-------- The data --------

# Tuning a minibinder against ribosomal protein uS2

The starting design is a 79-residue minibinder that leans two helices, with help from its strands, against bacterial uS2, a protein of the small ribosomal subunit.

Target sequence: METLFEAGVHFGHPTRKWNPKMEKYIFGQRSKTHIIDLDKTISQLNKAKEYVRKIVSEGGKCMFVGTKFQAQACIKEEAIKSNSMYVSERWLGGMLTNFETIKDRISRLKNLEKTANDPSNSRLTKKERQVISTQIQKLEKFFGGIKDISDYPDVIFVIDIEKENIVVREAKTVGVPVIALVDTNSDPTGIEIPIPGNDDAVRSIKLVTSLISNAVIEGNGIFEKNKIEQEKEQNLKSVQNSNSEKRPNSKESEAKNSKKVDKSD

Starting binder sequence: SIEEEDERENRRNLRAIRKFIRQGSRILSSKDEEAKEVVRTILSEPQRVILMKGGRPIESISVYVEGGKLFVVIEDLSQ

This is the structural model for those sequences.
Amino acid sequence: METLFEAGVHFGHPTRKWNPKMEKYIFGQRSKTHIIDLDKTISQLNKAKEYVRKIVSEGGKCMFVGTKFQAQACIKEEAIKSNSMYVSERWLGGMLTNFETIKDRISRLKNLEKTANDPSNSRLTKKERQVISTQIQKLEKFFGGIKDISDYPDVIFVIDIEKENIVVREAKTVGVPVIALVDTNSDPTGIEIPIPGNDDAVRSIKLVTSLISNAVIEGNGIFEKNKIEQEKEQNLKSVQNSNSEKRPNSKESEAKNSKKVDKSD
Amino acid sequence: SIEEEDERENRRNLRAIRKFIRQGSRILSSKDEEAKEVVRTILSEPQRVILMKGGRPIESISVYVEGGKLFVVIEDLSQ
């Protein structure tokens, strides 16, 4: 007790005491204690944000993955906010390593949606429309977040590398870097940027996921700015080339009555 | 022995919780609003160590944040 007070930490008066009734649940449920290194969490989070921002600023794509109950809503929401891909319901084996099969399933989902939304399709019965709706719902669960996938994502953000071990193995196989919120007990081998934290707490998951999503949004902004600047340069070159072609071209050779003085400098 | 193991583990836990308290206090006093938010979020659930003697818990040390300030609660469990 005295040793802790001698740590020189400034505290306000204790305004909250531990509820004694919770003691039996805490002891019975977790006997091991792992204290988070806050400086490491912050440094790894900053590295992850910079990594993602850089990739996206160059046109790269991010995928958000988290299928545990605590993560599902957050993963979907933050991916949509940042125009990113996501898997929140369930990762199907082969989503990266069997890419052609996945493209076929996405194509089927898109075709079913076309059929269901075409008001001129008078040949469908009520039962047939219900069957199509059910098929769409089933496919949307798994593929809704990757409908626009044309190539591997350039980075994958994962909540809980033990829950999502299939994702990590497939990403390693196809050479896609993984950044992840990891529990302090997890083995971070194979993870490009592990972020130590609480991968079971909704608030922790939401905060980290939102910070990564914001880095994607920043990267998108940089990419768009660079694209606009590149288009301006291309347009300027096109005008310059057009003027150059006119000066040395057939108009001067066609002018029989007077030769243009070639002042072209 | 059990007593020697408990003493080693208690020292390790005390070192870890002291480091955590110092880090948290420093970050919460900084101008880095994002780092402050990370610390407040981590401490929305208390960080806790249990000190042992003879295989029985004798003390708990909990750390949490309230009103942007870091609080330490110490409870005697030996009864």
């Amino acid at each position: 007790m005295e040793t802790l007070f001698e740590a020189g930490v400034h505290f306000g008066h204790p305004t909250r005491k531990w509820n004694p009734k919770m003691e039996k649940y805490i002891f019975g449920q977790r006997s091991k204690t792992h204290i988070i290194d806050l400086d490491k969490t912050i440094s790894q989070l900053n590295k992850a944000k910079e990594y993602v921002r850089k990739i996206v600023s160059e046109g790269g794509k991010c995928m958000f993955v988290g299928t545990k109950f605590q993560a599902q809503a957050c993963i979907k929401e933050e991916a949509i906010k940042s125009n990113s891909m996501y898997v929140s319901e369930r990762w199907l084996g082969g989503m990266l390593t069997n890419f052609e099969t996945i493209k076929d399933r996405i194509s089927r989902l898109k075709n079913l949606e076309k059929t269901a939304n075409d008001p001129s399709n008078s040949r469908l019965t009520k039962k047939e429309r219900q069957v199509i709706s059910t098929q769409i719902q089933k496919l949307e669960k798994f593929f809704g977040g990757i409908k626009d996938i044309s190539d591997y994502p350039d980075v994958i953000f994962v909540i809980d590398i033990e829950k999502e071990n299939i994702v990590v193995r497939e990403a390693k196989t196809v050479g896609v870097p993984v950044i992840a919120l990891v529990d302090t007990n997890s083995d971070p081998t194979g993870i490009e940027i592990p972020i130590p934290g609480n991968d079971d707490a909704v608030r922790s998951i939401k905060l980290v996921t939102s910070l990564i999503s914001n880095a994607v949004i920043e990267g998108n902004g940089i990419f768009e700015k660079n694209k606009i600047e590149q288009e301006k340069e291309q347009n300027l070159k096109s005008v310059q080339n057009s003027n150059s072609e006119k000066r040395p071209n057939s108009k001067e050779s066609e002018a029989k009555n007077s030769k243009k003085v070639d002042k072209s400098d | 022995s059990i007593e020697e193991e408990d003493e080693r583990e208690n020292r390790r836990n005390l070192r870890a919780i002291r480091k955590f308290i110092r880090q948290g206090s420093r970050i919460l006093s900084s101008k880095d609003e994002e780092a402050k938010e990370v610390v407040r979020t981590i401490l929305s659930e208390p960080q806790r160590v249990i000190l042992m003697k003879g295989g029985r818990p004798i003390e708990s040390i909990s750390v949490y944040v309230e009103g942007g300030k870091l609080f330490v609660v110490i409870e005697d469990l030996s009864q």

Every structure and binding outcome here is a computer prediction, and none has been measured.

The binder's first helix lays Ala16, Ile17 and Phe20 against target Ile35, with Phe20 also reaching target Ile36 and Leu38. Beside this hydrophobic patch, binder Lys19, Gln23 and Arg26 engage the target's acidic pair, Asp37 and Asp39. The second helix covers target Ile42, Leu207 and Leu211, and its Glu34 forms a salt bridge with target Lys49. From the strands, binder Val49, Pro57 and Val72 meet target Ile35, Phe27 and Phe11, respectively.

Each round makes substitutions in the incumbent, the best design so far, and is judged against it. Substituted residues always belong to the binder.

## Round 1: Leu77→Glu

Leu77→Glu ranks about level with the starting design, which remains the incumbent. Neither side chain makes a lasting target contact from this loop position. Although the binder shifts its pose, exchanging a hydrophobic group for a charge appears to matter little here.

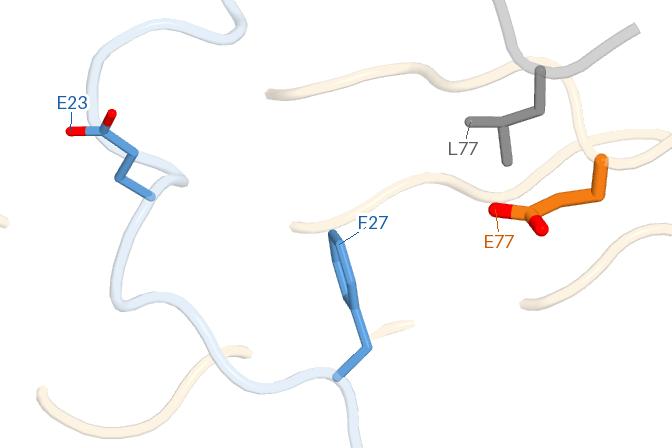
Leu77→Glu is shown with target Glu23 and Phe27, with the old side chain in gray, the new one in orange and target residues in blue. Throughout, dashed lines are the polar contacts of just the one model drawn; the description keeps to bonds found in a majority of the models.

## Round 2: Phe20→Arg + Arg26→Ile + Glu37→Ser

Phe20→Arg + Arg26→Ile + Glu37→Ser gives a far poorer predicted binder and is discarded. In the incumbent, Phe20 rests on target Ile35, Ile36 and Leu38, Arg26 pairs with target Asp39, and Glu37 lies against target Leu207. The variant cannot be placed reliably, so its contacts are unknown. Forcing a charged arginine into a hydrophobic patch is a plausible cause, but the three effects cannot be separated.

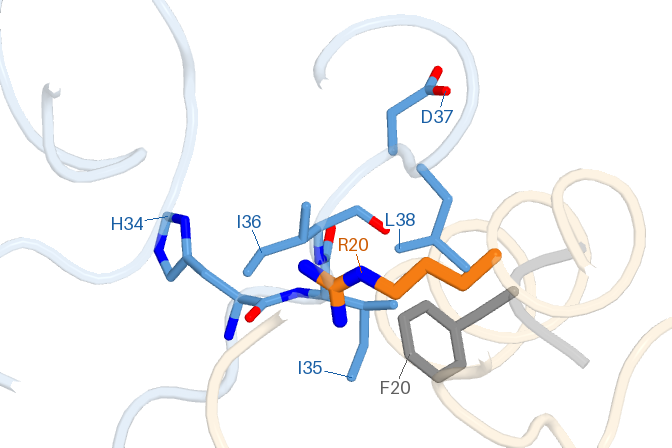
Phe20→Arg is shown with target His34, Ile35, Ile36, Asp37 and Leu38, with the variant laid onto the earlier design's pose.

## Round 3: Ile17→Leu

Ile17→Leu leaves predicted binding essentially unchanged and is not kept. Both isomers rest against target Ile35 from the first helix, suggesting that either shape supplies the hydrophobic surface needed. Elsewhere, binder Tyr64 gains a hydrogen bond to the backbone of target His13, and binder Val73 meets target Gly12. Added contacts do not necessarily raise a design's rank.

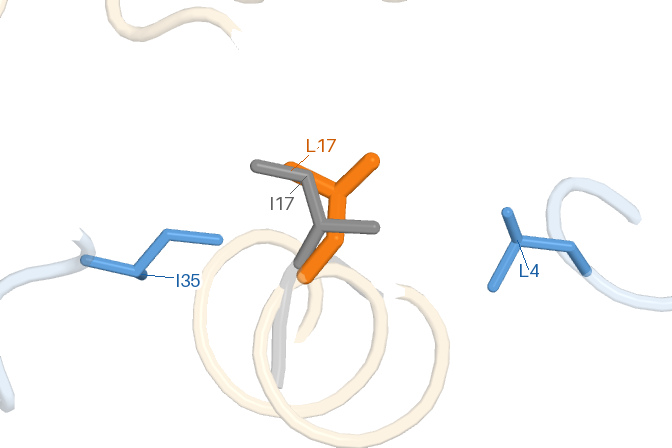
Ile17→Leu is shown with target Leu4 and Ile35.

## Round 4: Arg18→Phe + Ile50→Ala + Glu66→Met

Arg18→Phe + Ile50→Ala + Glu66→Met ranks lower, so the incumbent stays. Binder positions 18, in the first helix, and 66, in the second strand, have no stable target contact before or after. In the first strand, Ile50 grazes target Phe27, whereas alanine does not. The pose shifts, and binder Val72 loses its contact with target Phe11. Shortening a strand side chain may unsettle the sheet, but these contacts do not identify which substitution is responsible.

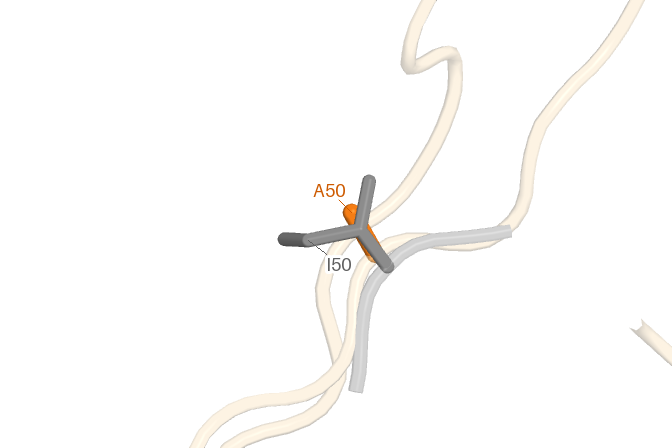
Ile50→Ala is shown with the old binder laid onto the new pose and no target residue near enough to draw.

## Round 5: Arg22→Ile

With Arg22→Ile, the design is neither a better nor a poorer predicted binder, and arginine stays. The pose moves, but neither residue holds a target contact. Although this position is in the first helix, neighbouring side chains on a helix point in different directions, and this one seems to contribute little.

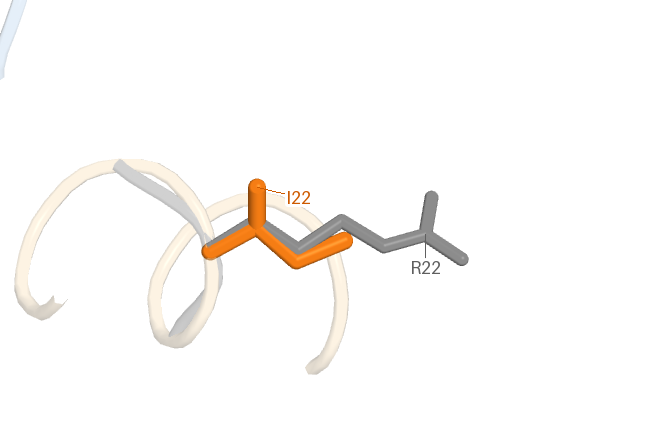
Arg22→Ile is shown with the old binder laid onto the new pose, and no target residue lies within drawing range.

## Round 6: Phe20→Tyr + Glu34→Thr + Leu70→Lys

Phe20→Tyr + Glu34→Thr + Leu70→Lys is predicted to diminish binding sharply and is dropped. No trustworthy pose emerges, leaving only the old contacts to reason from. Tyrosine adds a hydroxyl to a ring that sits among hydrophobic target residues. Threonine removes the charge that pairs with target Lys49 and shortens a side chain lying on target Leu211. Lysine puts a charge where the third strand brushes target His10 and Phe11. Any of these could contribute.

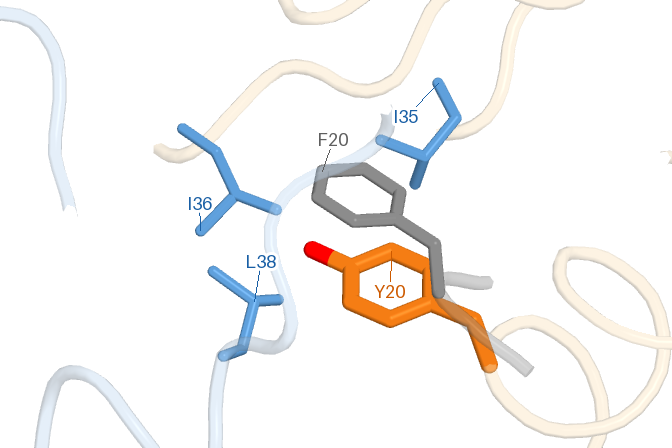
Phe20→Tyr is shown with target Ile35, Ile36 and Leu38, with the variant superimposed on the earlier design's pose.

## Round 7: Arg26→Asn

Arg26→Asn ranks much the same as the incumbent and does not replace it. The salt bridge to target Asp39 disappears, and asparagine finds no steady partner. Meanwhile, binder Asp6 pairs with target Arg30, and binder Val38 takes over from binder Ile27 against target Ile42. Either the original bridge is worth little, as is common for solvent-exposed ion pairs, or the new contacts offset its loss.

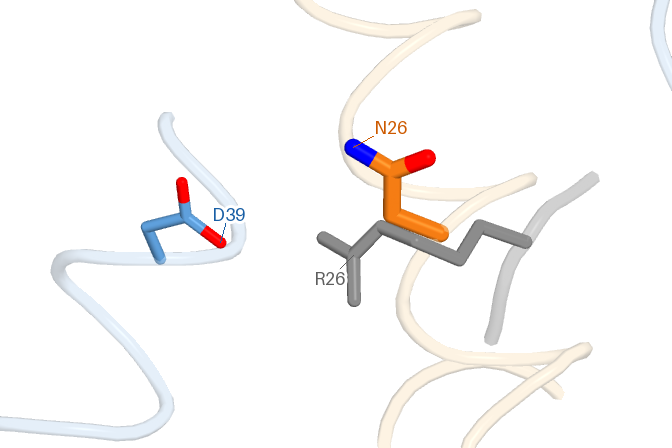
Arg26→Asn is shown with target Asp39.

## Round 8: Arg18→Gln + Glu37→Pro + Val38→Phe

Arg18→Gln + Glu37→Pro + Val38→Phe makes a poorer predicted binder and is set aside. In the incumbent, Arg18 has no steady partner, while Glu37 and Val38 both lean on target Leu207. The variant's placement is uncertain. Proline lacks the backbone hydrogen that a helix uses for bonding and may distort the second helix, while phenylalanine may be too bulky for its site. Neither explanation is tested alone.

--------

* _Brief_
Please output an exact copy of the lines above, from the opening line of the data down to the line that contains "The starting design is".

* _Answer box_
# Tuning a minibinder against ribosomal protein uS2

The starting design is a 79-residue minibinder that leans two helices, with help from its strands, against bacterial uS2, a protein of the small ribosomal subunit.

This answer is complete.